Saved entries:
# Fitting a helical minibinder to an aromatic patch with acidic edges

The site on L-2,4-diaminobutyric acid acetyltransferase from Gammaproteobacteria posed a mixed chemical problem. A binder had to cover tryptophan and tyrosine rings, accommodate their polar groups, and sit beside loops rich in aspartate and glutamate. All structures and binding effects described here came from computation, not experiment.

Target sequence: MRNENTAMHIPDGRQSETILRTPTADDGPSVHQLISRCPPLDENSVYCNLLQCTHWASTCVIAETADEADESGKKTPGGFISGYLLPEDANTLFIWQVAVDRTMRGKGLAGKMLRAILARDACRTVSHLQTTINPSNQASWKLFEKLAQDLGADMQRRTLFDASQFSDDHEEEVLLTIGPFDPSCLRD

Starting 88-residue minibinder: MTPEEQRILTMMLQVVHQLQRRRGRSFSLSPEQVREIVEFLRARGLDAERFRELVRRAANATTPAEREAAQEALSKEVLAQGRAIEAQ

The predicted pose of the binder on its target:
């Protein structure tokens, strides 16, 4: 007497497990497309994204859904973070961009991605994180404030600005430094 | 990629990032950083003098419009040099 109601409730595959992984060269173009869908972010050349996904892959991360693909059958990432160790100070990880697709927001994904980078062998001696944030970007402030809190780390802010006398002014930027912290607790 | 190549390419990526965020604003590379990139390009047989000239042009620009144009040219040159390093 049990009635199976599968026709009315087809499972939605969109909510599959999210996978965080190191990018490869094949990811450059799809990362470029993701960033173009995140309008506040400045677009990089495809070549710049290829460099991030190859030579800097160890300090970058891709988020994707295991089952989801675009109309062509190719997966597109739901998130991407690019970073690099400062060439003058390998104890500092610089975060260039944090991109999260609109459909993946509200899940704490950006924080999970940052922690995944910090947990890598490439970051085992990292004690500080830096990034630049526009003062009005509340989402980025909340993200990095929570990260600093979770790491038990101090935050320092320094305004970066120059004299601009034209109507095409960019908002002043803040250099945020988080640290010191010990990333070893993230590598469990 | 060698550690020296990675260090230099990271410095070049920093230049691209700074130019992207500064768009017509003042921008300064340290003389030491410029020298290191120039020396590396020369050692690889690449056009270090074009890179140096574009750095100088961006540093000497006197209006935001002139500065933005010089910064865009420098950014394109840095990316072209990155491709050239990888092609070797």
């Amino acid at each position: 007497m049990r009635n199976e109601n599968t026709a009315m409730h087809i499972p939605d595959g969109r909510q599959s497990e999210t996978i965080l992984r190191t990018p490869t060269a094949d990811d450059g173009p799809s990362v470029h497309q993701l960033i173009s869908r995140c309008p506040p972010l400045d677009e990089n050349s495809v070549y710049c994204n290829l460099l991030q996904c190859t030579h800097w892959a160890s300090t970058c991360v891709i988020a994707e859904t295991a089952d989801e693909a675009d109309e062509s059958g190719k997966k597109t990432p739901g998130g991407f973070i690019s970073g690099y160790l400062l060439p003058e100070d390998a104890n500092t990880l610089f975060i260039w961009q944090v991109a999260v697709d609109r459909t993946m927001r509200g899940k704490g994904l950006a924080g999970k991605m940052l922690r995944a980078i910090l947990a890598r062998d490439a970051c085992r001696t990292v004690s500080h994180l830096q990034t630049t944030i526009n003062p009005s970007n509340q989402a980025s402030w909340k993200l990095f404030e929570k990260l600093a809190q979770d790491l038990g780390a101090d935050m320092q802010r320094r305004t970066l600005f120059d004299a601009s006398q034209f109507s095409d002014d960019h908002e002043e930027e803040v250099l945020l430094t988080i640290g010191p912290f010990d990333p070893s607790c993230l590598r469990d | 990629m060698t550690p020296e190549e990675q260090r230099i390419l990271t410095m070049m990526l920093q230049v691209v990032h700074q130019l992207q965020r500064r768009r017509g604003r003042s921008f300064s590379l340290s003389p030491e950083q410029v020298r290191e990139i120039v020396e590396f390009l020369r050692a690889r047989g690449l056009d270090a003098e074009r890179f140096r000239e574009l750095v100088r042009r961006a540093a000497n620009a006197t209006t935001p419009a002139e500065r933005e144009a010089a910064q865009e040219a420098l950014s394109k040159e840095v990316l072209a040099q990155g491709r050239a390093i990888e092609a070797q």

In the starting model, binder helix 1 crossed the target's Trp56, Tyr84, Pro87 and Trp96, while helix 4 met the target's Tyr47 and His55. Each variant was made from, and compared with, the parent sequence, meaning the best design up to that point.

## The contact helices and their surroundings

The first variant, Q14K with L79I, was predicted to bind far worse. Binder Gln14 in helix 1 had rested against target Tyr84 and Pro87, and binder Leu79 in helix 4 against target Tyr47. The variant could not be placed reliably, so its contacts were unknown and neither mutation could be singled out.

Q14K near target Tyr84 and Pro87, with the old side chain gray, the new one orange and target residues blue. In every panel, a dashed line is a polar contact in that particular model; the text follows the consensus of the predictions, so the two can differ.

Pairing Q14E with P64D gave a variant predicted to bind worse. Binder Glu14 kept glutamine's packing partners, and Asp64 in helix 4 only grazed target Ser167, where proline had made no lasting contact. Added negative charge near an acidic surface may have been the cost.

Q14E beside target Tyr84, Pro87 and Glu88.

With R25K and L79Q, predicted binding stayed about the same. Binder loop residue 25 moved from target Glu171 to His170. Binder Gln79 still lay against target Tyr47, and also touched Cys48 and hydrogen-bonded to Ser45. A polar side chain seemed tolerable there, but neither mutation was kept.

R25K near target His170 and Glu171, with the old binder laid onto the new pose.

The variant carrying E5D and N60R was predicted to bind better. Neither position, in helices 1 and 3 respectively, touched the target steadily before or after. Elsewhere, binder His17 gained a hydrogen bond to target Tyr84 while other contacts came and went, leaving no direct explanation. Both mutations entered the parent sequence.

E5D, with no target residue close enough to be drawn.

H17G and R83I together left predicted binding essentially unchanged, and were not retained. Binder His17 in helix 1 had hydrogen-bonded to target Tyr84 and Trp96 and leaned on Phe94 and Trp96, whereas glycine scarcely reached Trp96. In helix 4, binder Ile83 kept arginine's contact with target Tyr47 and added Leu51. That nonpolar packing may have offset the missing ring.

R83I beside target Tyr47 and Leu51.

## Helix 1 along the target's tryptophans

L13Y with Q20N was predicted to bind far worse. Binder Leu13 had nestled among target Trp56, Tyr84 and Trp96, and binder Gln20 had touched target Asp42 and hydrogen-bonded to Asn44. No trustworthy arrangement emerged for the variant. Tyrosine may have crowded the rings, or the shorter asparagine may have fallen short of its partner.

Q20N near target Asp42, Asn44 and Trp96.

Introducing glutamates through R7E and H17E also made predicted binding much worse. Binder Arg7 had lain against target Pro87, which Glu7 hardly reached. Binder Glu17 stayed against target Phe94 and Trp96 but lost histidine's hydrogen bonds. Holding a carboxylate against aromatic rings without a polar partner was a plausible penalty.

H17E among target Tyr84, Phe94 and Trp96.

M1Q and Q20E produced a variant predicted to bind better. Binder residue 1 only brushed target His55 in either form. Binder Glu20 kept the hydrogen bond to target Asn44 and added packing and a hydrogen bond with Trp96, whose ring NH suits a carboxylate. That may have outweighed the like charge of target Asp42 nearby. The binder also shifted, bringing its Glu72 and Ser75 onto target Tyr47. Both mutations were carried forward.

- [WORK TO COMPLETE] All lines starting at the one holding "Introducing glutamates through" and ending at the last line above must be output exactly, and no other line may appear.

- [TASK OUTPUT]
Introducing glutamates through R7E and H17E also made predicted binding much worse. Binder Arg7 had lain against target Pro87, which Glu7 hardly reached. Binder Glu17 stayed against target Phe94 and Trp96 but lost histidine's hydrogen bonds. Holding a carboxylate against aromatic rings without a polar partner was a plausible penalty.

H17E among target Tyr84, Phe94 and Trp96.

M1Q and Q20E produced a variant predicted to bind better. Binder residue 1 only brushed target His55 in either form. Binder Glu20 kept the hydrogen bond to target Asn44 and added packing and a hydrogen bond with Trp96, whose ring NH suits a carboxylate. That may have outweighed the like charge of target Asp42 nearby. The binder also shifted, bringing its Glu72 and Ser75 onto target Tyr47. Both mutations were carried forward.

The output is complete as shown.